このように、多少和らいだ雰囲気になったところへ、立彬リビンが口を挟む。


「建物に引火していないのですか?」

「ああ、どうやら遠くから火薬を投げ込んで火をつけたらしいが、さすがに建物へ不審物を届かせるほど、こちらも馬鹿ではない。

 建物で燃えたのは、ほんの一部の壁程度だ」


周囲の状況を観察する立彬に、太子が答える。

 なるほど、放火のやり方が雑だったので、ある程度防ぐことは成功したということだろう。

 いや、むしろそんな雑な放火であれば、あの護衛の人たちならば完全に防ぐことが出来そうなものだ。

 それが出来なかったのは、あの護衛の人たちも動きを邪魔されている、ということかもしれない。


 ――けどこの広い百花宮全部を守るって、相当大変だものねぇ。


 防衛とは難しいものなのだと、雨妹は改めて思い知らされる。

 それにしてもあの宦官たちのやり口といい、色々なことが雑に思えるのは、東国側の人材不足なのか、はたまた皇帝側が上手だったのか?

 どっちにせよ、追い詰められた人間はなにをするかわからない。


 ――もう後がないってなった人って、破れかぶれでトンデモ行動をしちゃうもんねぇ。


 雨妹とて前世ではこうした荒事ではなかったものの、そうした場面に遭遇したことがしばしばあった。

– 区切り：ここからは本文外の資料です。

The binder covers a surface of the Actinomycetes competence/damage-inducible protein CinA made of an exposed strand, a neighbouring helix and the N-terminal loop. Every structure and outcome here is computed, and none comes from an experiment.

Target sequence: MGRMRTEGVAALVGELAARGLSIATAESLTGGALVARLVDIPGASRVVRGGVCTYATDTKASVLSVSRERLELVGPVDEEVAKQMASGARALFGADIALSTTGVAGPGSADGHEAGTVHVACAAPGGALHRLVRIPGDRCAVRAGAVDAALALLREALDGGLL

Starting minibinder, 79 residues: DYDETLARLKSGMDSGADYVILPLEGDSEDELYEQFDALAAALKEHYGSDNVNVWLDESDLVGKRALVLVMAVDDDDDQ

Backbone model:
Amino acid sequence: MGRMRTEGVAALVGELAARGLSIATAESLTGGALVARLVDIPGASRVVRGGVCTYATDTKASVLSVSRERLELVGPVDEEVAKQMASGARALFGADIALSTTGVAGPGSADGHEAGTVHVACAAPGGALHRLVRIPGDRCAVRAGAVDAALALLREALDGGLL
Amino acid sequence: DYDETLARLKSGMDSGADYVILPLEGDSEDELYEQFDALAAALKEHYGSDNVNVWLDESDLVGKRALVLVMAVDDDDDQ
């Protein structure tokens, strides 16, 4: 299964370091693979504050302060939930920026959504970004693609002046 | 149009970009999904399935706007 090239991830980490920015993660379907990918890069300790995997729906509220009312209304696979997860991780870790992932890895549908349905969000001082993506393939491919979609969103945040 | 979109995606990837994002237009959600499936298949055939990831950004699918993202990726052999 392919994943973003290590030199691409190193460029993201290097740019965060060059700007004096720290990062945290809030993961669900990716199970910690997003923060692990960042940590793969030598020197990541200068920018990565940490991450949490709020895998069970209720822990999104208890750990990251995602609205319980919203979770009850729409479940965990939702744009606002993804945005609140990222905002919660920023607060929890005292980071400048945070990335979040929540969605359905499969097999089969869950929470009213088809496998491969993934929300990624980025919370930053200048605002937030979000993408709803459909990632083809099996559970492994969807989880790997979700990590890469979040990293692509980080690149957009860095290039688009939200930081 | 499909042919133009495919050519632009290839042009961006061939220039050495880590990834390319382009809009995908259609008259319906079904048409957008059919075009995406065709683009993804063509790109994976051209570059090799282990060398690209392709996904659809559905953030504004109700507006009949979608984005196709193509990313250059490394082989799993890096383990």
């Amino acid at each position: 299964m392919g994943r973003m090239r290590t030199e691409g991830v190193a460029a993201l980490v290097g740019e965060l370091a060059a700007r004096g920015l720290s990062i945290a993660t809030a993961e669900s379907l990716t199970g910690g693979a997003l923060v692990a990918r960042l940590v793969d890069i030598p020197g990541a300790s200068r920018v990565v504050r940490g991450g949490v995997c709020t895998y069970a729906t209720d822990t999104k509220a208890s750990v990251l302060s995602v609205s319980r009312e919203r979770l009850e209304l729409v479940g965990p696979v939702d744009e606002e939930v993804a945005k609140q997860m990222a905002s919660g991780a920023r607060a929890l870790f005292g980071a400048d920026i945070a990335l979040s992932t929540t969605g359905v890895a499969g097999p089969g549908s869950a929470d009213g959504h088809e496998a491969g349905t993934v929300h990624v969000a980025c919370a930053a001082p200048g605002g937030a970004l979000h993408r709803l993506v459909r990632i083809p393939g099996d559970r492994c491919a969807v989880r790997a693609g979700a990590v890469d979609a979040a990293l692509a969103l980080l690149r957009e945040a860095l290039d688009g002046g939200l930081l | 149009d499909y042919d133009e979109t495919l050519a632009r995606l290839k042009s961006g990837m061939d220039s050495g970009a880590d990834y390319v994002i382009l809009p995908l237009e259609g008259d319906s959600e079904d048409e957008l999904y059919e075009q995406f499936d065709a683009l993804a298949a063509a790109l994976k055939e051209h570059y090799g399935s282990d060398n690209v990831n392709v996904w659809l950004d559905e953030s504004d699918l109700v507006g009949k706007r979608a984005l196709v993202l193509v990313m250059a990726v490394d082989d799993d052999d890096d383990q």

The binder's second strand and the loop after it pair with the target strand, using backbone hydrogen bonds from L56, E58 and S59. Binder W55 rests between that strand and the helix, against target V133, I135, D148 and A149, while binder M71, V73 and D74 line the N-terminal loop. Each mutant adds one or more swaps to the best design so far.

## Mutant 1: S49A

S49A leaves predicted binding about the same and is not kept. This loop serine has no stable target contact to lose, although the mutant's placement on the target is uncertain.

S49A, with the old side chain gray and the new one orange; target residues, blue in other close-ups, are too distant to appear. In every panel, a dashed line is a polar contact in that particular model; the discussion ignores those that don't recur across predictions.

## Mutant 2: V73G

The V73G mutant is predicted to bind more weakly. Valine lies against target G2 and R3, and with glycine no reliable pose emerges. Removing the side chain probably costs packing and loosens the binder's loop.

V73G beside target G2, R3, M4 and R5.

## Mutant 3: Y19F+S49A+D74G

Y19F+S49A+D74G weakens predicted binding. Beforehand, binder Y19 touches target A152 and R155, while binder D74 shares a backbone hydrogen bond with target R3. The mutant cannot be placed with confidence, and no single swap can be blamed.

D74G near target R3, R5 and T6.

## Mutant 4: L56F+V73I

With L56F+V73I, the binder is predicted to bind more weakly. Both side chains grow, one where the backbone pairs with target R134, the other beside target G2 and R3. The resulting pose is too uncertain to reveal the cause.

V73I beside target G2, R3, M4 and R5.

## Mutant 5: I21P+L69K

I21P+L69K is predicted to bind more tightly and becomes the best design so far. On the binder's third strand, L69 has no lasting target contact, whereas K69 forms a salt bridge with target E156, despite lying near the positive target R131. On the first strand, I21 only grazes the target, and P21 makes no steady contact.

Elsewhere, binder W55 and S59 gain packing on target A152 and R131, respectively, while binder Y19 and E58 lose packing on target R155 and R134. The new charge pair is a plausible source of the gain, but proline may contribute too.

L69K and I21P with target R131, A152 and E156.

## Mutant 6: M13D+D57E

 特に病院勤めという仕事は色々と心労が大きい職場であったので、心労を溜め込んだ末の爆発は色々な事件を起こしたものだ。

 そんなことを考える雨妹の一方で。

 太子は雨妹たちの背後にいる外套で身を隠した人物――ダジャが気になるらしく、しきりに視線を向けている。

 だがダジャはその視線から逃れるかのように、スウッと一歩下がり、無言を貫く。

 ダジャは太子の身分を察しているのだろうが、なにしろこっそりついてきた身であるので、当然挨拶なんてするわけにはいかない。

 そのダジャを連れてきた雨妹にも視線を向けられるのだが、太子側に情報を与えないようにしていたので、こちらとしても若干気まずい。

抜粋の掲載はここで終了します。